Tuesday, June 14, 2005

Iraqi Court Releases Video of a Much Subdued Hussein

BAGHDAD, Iraq, June 13 - The Iraqi court trying Saddam Hussein and his top aides released a videotape on Monday showing a subdued, contemplative and seemingly compliant Mr. Hussein being questioned Sunday about mass executions ordered after he had survived an assassination attempt in 1982.

The Iraqi special tribunal questioned Saddam Hussein about the killings of dozens of men in a Shiite village in 1982.

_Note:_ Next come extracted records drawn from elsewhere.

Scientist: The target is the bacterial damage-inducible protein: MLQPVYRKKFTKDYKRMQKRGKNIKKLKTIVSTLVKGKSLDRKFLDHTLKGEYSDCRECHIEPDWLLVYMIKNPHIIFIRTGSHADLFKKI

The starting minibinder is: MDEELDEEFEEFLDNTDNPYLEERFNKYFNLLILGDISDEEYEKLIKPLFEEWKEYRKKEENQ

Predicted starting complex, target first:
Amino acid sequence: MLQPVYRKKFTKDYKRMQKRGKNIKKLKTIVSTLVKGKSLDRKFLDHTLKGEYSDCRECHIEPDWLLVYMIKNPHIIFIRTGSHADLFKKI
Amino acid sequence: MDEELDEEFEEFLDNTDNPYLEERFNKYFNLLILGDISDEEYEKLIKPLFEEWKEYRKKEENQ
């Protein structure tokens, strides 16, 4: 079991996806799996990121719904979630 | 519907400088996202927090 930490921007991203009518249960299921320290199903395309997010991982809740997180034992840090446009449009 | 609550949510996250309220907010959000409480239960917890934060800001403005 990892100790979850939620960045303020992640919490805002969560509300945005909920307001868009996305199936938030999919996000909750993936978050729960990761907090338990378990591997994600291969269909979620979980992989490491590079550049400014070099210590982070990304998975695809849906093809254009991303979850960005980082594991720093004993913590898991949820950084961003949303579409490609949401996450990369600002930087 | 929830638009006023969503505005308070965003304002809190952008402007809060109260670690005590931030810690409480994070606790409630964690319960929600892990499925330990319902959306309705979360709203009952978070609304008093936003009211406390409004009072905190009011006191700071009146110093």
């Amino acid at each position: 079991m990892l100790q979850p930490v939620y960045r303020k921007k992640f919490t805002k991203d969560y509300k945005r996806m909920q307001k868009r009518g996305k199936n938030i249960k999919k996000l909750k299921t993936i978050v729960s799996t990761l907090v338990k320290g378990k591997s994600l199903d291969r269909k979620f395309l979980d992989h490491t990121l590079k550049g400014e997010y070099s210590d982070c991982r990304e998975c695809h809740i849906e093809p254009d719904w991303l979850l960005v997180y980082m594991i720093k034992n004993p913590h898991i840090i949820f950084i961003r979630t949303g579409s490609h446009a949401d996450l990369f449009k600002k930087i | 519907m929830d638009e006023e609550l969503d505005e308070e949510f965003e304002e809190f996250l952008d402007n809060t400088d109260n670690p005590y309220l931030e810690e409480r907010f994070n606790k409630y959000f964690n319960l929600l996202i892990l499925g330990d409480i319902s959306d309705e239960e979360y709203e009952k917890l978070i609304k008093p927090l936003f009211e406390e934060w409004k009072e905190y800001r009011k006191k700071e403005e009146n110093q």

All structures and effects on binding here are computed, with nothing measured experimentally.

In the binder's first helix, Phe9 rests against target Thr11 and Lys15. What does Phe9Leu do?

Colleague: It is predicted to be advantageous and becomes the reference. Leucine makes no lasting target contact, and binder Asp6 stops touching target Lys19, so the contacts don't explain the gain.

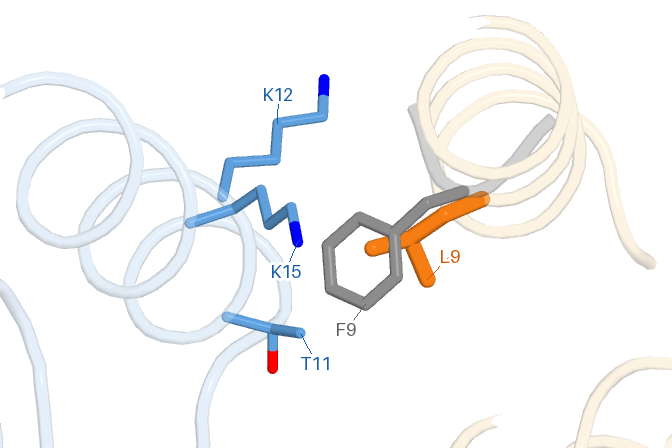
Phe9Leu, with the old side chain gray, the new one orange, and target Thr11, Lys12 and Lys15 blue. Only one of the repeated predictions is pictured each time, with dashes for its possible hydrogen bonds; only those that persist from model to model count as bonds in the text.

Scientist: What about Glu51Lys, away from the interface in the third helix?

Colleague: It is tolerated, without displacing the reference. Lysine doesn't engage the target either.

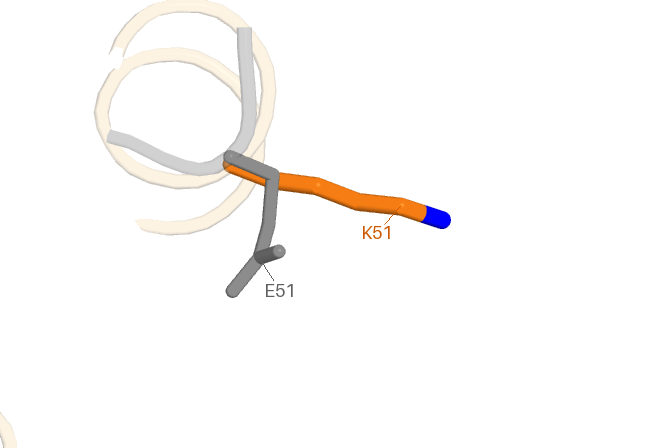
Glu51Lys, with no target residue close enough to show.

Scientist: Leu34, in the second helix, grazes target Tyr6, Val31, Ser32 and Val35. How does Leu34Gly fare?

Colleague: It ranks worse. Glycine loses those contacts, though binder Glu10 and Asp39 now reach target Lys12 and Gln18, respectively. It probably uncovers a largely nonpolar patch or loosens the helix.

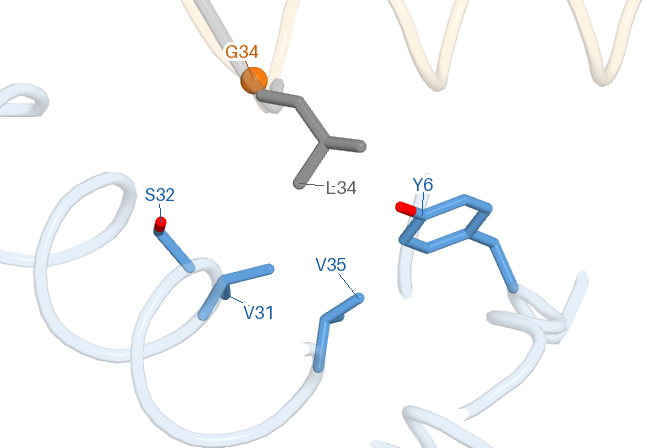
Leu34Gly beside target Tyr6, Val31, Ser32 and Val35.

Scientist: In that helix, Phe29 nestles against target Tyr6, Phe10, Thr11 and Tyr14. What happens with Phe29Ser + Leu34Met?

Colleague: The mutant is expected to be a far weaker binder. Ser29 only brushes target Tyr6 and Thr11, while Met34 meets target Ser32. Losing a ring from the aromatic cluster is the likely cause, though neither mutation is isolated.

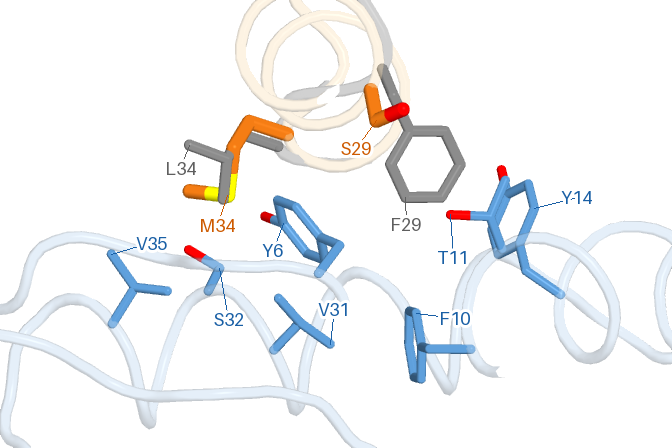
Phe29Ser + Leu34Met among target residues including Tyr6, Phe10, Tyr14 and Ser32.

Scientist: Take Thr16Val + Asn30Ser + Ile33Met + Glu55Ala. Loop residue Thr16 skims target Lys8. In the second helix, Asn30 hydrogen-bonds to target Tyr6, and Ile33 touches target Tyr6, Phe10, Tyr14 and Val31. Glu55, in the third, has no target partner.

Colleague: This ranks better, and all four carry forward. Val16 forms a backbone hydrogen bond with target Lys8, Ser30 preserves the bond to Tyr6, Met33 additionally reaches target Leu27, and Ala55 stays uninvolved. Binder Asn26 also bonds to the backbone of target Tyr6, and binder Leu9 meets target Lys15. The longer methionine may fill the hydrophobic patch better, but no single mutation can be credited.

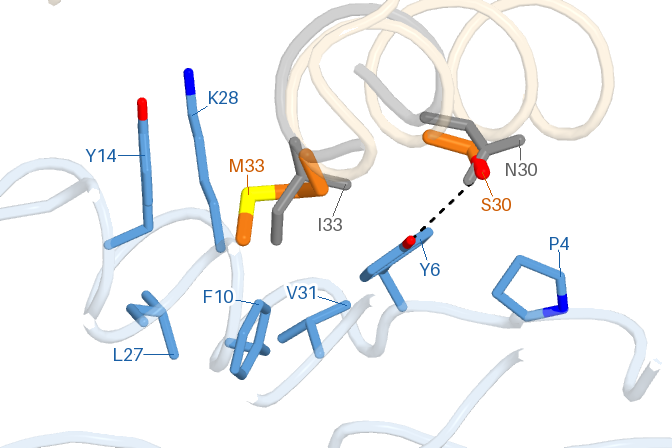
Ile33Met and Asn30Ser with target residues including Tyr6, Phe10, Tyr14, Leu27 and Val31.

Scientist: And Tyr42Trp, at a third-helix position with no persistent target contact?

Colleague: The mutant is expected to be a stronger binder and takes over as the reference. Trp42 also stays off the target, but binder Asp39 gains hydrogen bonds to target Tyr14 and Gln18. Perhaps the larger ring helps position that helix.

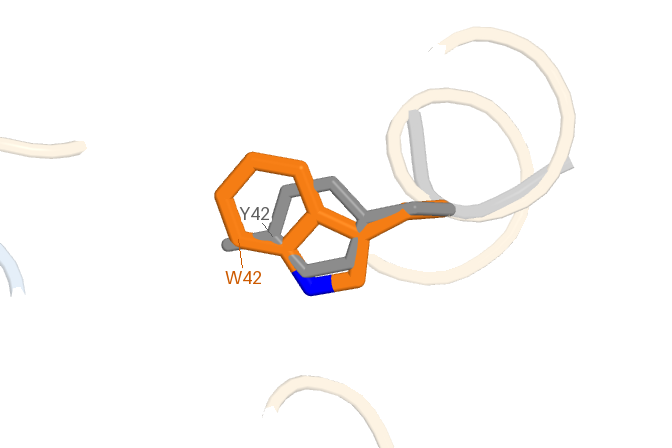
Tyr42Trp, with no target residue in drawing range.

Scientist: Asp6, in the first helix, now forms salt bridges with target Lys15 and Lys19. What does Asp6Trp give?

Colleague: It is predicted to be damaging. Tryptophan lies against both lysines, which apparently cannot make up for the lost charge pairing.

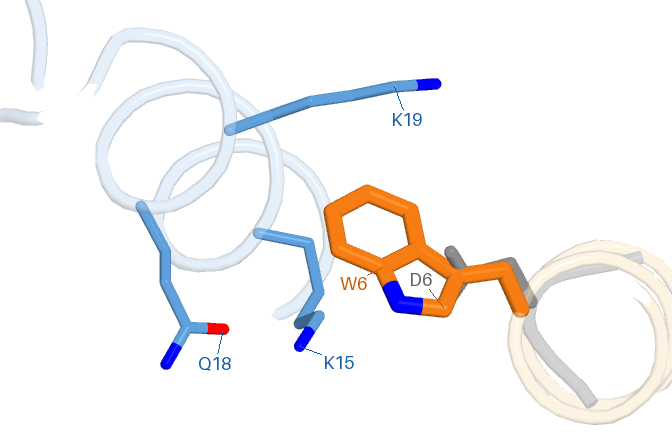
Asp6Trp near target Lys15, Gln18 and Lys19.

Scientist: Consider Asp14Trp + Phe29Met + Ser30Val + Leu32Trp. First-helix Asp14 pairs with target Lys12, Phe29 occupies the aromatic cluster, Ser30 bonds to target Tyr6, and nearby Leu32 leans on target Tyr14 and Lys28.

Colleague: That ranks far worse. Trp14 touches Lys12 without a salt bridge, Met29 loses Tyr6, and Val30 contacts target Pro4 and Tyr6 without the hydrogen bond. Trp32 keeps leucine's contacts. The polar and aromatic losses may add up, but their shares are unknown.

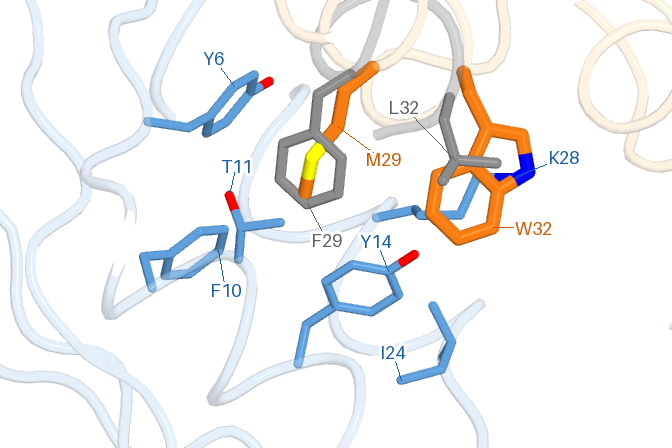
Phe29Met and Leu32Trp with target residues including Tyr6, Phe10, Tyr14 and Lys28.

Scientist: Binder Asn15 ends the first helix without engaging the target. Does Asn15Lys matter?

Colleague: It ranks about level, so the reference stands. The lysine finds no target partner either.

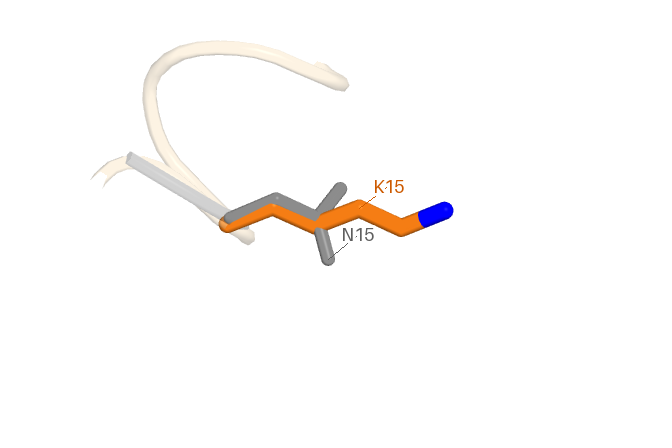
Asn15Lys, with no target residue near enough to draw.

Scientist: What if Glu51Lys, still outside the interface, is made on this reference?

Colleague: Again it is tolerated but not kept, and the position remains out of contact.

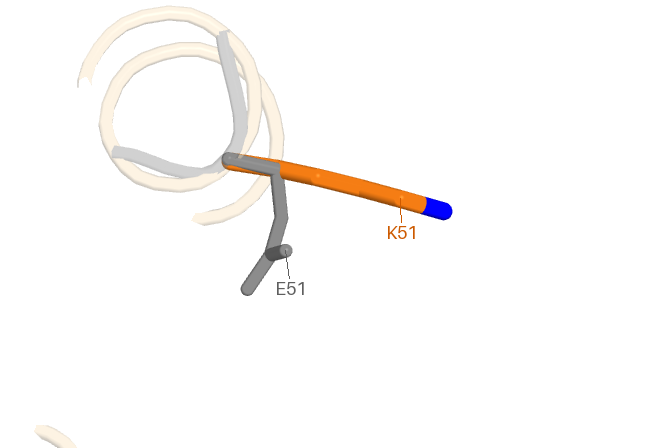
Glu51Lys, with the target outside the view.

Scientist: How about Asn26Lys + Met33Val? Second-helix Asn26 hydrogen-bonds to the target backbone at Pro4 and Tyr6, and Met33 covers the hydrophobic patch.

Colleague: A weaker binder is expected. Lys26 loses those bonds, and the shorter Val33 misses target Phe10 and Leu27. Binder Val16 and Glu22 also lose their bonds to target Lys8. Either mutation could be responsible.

The two-minute recording, without sound, appeared to show a strikingly different Mr. Hussein than the defiant figure whose only court appearance, last July, featured lengthy self-justifications and mockery for the judge, Raid Juhi, 35. Then, after an anxious start when he appeared to fear he might be summarily shot, it was Mr. Hussein who dominated the court, with hectoring rebukes for Mr. Juhi for serving his 'American masters' and for having the temerity to sit in judgment on the man who had appointed him a judge.

But in the video excerpt it is the judge, Mr. Juhi, who appears to set the tone. Mr. Hussein is shown responding quietly, after careful thought, and glancing sideways at one point to his Iraqi lawyer, Khalil al-Dulaimi, as if for reassurance."